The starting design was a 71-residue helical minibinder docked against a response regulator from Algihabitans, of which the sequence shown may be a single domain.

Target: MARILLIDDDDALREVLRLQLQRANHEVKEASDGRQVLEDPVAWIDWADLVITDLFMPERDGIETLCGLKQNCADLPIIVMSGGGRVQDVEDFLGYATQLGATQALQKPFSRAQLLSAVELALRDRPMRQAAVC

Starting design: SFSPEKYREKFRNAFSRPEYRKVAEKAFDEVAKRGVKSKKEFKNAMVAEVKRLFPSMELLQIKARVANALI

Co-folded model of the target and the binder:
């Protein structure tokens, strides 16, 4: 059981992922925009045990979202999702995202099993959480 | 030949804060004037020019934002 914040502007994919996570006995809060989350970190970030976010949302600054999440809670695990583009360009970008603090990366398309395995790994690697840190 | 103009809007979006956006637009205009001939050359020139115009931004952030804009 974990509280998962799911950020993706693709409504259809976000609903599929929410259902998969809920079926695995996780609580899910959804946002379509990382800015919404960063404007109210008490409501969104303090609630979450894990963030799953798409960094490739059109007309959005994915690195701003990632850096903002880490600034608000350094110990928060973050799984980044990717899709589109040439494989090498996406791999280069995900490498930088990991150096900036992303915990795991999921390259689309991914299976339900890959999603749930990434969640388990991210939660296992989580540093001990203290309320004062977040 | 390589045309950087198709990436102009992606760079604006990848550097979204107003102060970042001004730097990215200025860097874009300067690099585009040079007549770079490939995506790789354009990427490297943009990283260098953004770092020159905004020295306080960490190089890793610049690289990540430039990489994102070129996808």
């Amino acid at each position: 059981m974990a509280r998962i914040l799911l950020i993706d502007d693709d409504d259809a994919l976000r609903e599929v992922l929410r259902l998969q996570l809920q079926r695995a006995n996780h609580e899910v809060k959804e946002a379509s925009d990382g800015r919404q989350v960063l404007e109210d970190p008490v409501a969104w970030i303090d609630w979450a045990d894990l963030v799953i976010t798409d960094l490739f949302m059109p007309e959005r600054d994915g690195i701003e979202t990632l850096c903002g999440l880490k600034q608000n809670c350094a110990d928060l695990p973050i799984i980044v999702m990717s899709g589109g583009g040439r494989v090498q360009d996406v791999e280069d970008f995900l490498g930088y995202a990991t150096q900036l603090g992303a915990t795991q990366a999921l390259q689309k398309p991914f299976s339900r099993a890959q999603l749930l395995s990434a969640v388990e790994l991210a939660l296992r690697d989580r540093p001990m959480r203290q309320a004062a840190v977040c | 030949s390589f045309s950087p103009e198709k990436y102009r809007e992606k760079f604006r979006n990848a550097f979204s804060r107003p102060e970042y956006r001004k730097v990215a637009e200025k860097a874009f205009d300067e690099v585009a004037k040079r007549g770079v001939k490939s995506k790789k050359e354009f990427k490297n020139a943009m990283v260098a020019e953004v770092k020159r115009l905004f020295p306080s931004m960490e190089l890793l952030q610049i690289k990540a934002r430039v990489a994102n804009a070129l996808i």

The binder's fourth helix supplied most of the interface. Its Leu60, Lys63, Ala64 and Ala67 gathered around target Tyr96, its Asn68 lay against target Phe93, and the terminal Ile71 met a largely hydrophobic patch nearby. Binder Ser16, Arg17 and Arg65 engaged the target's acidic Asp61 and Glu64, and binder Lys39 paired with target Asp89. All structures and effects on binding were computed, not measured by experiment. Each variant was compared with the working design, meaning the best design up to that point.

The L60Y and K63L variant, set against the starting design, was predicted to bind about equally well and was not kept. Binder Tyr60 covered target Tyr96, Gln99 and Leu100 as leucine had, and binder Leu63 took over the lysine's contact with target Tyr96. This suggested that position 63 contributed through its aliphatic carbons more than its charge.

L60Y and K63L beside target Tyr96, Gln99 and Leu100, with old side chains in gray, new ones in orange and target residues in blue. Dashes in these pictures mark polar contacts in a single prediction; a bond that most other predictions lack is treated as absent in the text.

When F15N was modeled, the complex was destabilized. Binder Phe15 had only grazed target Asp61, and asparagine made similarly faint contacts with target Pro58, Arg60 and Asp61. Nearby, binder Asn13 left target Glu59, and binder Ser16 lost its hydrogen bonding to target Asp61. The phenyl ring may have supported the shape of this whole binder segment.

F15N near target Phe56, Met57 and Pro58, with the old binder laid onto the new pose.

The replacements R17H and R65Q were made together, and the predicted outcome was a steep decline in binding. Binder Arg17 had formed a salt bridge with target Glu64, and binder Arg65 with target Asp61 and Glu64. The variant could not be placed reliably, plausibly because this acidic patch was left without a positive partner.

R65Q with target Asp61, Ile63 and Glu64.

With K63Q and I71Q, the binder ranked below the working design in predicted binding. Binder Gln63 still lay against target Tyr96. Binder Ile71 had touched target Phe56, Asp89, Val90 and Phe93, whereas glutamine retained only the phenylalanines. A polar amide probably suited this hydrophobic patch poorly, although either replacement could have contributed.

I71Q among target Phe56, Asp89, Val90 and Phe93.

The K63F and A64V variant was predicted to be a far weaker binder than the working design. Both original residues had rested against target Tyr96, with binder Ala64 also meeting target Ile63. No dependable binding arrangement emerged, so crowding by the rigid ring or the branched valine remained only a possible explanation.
---
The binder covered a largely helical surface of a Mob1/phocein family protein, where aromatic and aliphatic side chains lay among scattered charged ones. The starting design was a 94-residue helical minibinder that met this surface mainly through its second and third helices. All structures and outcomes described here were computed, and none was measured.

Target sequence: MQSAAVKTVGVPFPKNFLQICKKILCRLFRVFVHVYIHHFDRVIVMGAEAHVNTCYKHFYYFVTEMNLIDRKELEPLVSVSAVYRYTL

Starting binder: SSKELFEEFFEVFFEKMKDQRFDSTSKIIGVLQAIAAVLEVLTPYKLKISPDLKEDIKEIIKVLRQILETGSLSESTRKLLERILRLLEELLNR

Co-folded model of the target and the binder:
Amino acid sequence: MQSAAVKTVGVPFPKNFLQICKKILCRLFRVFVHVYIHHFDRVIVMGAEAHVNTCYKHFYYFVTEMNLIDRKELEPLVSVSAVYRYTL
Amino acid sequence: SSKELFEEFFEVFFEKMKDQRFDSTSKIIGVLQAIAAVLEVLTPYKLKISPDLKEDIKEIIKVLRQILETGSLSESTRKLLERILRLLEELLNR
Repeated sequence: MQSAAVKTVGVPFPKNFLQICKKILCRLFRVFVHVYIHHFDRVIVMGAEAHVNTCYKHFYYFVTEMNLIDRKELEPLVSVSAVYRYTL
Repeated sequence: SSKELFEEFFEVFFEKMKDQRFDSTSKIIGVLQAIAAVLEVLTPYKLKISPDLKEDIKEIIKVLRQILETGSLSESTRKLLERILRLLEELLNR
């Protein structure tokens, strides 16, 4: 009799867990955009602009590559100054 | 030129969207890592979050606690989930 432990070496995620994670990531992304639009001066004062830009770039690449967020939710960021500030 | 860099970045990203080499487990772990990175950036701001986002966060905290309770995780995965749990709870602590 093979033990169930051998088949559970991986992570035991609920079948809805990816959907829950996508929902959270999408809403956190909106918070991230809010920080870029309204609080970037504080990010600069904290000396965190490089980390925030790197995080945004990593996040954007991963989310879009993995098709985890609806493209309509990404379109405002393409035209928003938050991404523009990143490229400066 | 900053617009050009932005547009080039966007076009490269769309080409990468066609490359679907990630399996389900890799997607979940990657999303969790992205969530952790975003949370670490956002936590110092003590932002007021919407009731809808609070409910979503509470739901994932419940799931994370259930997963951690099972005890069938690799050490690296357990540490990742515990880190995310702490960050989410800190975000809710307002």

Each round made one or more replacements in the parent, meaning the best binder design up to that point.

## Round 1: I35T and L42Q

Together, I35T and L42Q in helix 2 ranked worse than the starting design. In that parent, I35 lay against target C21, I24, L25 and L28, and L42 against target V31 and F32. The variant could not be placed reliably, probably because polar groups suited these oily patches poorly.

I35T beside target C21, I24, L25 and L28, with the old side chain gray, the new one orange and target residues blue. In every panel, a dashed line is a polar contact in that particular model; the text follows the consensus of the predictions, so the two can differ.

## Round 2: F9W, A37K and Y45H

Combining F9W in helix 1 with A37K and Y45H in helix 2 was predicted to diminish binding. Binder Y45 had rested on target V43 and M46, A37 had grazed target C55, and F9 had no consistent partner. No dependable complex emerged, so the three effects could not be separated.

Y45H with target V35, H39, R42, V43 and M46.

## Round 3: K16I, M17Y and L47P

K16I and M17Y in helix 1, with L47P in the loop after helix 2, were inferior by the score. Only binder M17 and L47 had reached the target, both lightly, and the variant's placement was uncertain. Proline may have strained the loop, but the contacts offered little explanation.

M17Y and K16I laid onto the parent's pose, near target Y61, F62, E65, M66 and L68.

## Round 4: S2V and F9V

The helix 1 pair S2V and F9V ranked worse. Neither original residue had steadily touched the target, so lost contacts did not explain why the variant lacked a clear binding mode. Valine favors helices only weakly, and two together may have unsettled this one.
* * *
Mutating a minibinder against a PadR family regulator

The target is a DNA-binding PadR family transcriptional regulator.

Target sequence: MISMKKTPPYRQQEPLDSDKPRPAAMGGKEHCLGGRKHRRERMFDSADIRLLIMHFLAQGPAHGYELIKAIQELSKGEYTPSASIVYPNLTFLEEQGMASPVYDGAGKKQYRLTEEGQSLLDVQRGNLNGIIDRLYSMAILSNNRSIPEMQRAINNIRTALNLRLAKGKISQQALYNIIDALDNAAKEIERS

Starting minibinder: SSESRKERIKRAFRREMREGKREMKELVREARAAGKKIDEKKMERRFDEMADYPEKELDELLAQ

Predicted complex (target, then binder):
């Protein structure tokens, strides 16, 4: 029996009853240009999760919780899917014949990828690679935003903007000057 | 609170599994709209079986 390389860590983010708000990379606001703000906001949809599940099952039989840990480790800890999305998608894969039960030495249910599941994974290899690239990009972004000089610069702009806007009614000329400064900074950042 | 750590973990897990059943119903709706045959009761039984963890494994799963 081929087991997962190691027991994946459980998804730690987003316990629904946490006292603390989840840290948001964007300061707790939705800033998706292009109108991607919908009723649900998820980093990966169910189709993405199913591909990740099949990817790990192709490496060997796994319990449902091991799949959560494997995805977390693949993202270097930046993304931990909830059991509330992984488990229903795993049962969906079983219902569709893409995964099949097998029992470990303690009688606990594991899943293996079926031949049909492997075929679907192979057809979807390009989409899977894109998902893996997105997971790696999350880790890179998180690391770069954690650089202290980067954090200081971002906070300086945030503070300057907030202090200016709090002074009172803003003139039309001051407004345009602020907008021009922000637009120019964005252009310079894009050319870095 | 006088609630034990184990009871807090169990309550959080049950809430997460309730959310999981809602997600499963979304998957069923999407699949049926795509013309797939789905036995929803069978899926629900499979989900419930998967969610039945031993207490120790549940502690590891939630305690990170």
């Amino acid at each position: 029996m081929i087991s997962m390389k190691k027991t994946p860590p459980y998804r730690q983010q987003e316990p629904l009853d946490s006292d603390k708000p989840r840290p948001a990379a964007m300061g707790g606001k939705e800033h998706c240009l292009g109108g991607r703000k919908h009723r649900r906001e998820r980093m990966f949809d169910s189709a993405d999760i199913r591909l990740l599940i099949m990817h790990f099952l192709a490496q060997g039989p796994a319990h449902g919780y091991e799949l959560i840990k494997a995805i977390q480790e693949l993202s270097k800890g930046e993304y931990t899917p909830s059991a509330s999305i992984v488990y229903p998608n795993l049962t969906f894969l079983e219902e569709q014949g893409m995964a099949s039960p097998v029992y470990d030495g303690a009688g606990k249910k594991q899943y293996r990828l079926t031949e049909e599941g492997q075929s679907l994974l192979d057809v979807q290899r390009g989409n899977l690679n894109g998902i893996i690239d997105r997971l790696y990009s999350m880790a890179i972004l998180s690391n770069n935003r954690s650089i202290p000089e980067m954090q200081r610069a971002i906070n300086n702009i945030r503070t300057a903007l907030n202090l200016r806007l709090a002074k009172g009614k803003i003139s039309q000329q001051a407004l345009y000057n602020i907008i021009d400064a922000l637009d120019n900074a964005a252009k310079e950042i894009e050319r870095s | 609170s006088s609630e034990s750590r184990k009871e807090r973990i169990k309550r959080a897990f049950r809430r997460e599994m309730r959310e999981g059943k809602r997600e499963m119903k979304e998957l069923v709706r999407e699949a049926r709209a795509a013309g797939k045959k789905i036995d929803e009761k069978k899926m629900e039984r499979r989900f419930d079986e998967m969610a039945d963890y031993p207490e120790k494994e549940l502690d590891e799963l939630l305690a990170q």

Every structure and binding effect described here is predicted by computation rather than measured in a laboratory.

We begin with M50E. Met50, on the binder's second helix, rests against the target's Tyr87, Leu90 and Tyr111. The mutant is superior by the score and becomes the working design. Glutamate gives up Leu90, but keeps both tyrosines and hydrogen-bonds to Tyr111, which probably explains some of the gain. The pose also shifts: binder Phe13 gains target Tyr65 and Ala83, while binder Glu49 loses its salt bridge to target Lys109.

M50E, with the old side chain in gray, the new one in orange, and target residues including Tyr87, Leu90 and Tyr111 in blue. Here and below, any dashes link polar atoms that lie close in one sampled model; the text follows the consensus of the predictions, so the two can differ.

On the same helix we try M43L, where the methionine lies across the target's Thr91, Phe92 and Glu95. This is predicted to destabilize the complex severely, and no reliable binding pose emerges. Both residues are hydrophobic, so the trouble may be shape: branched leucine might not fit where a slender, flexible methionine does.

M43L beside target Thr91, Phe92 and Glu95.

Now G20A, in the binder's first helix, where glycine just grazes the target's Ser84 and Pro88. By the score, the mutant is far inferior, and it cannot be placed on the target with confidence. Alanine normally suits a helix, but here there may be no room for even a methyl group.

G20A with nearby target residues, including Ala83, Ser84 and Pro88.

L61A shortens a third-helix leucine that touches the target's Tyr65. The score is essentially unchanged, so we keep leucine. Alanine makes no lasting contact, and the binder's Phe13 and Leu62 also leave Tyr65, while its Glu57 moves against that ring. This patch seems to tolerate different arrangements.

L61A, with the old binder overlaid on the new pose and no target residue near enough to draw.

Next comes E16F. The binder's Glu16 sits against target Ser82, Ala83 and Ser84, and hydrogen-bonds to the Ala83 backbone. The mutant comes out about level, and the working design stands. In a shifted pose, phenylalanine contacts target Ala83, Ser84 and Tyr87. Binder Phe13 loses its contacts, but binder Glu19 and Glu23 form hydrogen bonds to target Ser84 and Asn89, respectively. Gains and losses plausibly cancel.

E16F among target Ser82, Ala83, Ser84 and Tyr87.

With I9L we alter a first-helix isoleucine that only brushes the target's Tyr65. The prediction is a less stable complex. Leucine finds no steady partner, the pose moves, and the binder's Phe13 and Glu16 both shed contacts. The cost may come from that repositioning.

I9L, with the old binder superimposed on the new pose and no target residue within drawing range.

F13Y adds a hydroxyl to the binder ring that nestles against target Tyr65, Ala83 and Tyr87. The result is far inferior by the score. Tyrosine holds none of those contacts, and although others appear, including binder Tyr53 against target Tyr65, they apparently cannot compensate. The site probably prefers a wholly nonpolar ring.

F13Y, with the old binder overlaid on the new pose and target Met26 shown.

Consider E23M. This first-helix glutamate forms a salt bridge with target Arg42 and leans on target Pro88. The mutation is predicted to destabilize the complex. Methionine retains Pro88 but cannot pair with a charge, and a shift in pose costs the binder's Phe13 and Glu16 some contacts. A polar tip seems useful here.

Work to complete. Among the entries above, locate the lines containing "When F15N was" and "The K63F and", and transcribe exactly those two lines and all lines between.

Completed exercise.
When F15N was modeled, the complex was destabilized. Binder Phe15 had only grazed target Asp61, and asparagine made similarly faint contacts with target Pro58, Arg60 and Asp61. Nearby, binder Asn13 left target Glu59, and binder Ser16 lost its hydrogen bonding to target Asp61. The phenyl ring may have supported the shape of this whole binder segment.

F15N near target Phe56, Met57 and Pro58, with the old binder laid onto the new pose.

The replacements R17H and R65Q were made together, and the predicted outcome was a steep decline in binding. Binder Arg17 had formed a salt bridge with target Glu64, and binder Arg65 with target Asp61 and Glu64. The variant could not be placed reliably, plausibly because this acidic patch was left without a positive partner.

R65Q with target Asp61, Ile63 and Glu64.

With K63Q and I71Q, the binder ranked below the working design in predicted binding. Binder Gln63 still lay against target Tyr96. Binder Ile71 had touched target Phe56, Asp89, Val90 and Phe93, whereas glutamine retained only the phenylalanines. A polar amide probably suited this hydrophobic patch poorly, although either replacement could have contributed.

I71Q among target Phe56, Asp89, Val90 and Phe93.

The K63F and A64V variant was predicted to be a far weaker binder than the working design. Both original residues had rested against target Tyr96, with binder Ala64 also meeting target Ile63. No dependable binding arrangement emerged, so crowding by the rigid ring or the branched valine remained only a possible explanation.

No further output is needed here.